## Prompt:
Except for the pictures, reproduce the records word for word.

=== Begin Enclosure ===

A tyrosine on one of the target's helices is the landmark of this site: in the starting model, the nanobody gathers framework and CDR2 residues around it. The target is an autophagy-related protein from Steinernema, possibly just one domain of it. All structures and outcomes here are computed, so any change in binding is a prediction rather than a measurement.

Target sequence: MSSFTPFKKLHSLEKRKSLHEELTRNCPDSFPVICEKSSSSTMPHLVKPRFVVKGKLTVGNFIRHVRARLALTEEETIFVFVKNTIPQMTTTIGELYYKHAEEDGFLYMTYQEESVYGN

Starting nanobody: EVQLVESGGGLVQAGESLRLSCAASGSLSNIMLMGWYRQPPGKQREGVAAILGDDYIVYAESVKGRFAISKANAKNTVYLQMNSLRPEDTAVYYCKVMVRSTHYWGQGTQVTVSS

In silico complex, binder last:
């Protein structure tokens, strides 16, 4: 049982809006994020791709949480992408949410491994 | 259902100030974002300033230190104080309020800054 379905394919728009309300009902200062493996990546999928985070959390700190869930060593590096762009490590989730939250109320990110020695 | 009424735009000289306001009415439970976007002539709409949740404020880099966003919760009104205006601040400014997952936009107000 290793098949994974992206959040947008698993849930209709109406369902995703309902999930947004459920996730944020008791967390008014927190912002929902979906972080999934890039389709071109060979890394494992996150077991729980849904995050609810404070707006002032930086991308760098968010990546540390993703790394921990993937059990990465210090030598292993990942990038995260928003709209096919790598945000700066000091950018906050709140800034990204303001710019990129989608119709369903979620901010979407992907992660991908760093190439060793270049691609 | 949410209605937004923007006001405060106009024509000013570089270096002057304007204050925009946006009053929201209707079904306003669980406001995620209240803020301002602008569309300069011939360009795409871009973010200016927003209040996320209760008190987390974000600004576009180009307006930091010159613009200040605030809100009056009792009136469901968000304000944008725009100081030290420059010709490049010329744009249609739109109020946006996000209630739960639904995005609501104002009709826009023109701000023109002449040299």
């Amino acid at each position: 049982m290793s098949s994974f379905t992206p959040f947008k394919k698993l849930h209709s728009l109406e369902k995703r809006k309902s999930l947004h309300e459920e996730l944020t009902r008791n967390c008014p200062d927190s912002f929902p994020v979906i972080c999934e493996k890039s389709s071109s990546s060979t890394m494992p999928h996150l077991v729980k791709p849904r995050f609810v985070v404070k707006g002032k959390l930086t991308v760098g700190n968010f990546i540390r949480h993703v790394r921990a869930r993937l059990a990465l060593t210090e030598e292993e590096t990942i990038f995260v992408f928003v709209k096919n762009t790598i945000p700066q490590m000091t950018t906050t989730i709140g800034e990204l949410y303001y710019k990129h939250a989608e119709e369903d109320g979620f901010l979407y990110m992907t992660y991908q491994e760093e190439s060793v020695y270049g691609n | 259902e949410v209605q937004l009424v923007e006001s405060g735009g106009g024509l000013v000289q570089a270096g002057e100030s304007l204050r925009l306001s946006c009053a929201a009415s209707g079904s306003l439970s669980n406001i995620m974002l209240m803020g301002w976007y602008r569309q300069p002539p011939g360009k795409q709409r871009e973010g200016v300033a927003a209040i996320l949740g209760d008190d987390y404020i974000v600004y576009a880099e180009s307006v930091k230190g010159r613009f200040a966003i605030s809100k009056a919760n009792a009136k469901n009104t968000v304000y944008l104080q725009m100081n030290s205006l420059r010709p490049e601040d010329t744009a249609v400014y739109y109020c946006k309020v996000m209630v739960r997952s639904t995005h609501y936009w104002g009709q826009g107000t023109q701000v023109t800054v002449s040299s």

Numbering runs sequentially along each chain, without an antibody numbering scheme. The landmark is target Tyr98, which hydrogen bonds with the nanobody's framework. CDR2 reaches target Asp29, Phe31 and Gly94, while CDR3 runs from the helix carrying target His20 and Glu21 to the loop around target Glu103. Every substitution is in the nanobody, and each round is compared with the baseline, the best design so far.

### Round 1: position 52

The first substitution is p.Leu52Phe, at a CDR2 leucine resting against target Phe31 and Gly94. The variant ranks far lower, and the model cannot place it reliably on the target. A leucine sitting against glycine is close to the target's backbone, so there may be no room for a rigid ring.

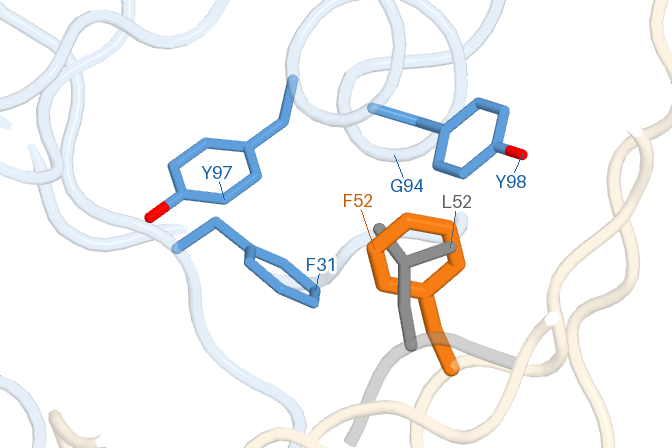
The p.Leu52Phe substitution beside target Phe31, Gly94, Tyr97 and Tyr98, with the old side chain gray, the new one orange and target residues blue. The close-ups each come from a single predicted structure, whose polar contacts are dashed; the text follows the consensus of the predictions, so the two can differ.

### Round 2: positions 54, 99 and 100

=== End Enclosure ===

## Response to this task:
A tyrosine on one of the target's helices is the landmark of this site: in the starting model, the nanobody gathers framework and CDR2 residues around it. The target is an autophagy-related protein from Steinernema, possibly just one domain of it. All structures and outcomes here are computed, so any change in binding is a prediction rather than a measurement.

Target sequence: MSSFTPFKKLHSLEKRKSLHEELTRNCPDSFPVICEKSSSSTMPHLVKPRFVVKGKLTVGNFIRHVRARLALTEEETIFVFVKNTIPQMTTTIGELYYKHAEEDGFLYMTYQEESVYGN

Starting nanobody: EVQLVESGGGLVQAGESLRLSCAASGSLSNIMLMGWYRQPPGKQREGVAAILGDDYIVYAESVKGRFAISKANAKNTVYLQMNSLRPEDTAVYYCKVMVRSTHYWGQGTQVTVSS

In silico complex, binder last:
């Protein structure tokens, strides 16, 4: 049982809006994020791709949480992408949410491994 | 259902100030974002300033230190104080309020800054 379905394919728009309300009902200062493996990546999928985070959390700190869930060593590096762009490590989730939250109320990110020695 | 009424735009000289306001009415439970976007002539709409949740404020880099966003919760009104205006601040400014997952936009107000 290793098949994974992206959040947008698993849930209709109406369902995703309902999930947004459920996730944020008791967390008014927190912002929902979906972080999934890039389709071109060979890394494992996150077991729980849904995050609810404070707006002032930086991308760098968010990546540390993703790394921990993937059990990465210090030598292993990942990038995260928003709209096919790598945000700066000091950018906050709140800034990204303001710019990129989608119709369903979620901010979407992907992660991908760093190439060793270049691609 | 949410209605937004923007006001405060106009024509000013570089270096002057304007204050925009946006009053929201209707079904306003669980406001995620209240803020301002602008569309300069011939360009795409871009973010200016927003209040996320209760008190987390974000600004576009180009307006930091010159613009200040605030809100009056009792009136469901968000304000944008725009100081030290420059010709490049010329744009249609739109109020946006996000209630739960639904995005609501104002009709826009023109701000023109002449040299």
């Amino acid at each position: 049982m290793s098949s994974f379905t992206p959040f947008k394919k698993l849930h209709s728009l109406e369902k995703r809006k309902s999930l947004h309300e459920e996730l944020t009902r008791n967390c008014p200062d927190s912002f929902p994020v979906i972080c999934e493996k890039s389709s071109s990546s060979t890394m494992p999928h996150l077991v729980k791709p849904r995050f609810v985070v404070k707006g002032k959390l930086t991308v760098g700190n968010f990546i540390r949480h993703v790394r921990a869930r993937l059990a990465l060593t210090e030598e292993e590096t990942i990038f995260v992408f928003v709209k096919n762009t790598i945000p700066q490590m000091t950018t906050t989730i709140g800034e990204l949410y303001y710019k990129h939250a989608e119709e369903d109320g979620f901010l979407y990110m992907t992660y991908q491994e760093e190439s060793v020695y270049g691609n | 259902e949410v209605q937004l009424v923007e006001s405060g735009g106009g024509l000013v000289q570089a270096g002057e100030s304007l204050r925009l306001s946006c009053a929201a009415s209707g079904s306003l439970s669980n406001i995620m974002l209240m803020g301002w976007y602008r569309q300069p002539p011939g360009k795409q709409r871009e973010g200016v300033a927003a209040i996320l949740g209760d008190d987390y404020i974000v600004y576009a880099e180009s307006v930091k230190g010159r613009f200040a966003i605030s809100k009056a919760n009792a009136k469901n009104t968000v304000y944008l104080q725009m100081n030290s205006l420059r010709p490049e601040d010329t744009a249609v400014y739109y109020c946006k309020v996000m209630v739960r997952s639904t995005h609501y936009w104002g009709q826009g107000t023109q701000v023109t800054v002449s040299s």

Numbering runs sequentially along each chain, without an antibody numbering scheme. The landmark is target Tyr98, which hydrogen bonds with the nanobody's framework. CDR2 reaches target Asp29, Phe31 and Gly94, while CDR3 runs from the helix carrying target His20 and Glu21 to the loop around target Glu103. Every substitution is in the nanobody, and each round is compared with the baseline, the best design so far.

### Round 1: position 52

The first substitution is p.Leu52Phe, at a CDR2 leucine resting against target Phe31 and Gly94. The variant ranks far lower, and the model cannot place it reliably on the target. A leucine sitting against glycine is close to the target's backbone, so there may be no room for a rigid ring.

The p.Leu52Phe substitution beside target Phe31, Gly94, Tyr97 and Tyr98, with the old side chain gray, the new one orange and target residues blue. The close-ups each come from a single predicted structure, whose polar contacts are dashed; the text follows the consensus of the predictions, so the two can differ.

### Round 2: positions 54, 99 and 100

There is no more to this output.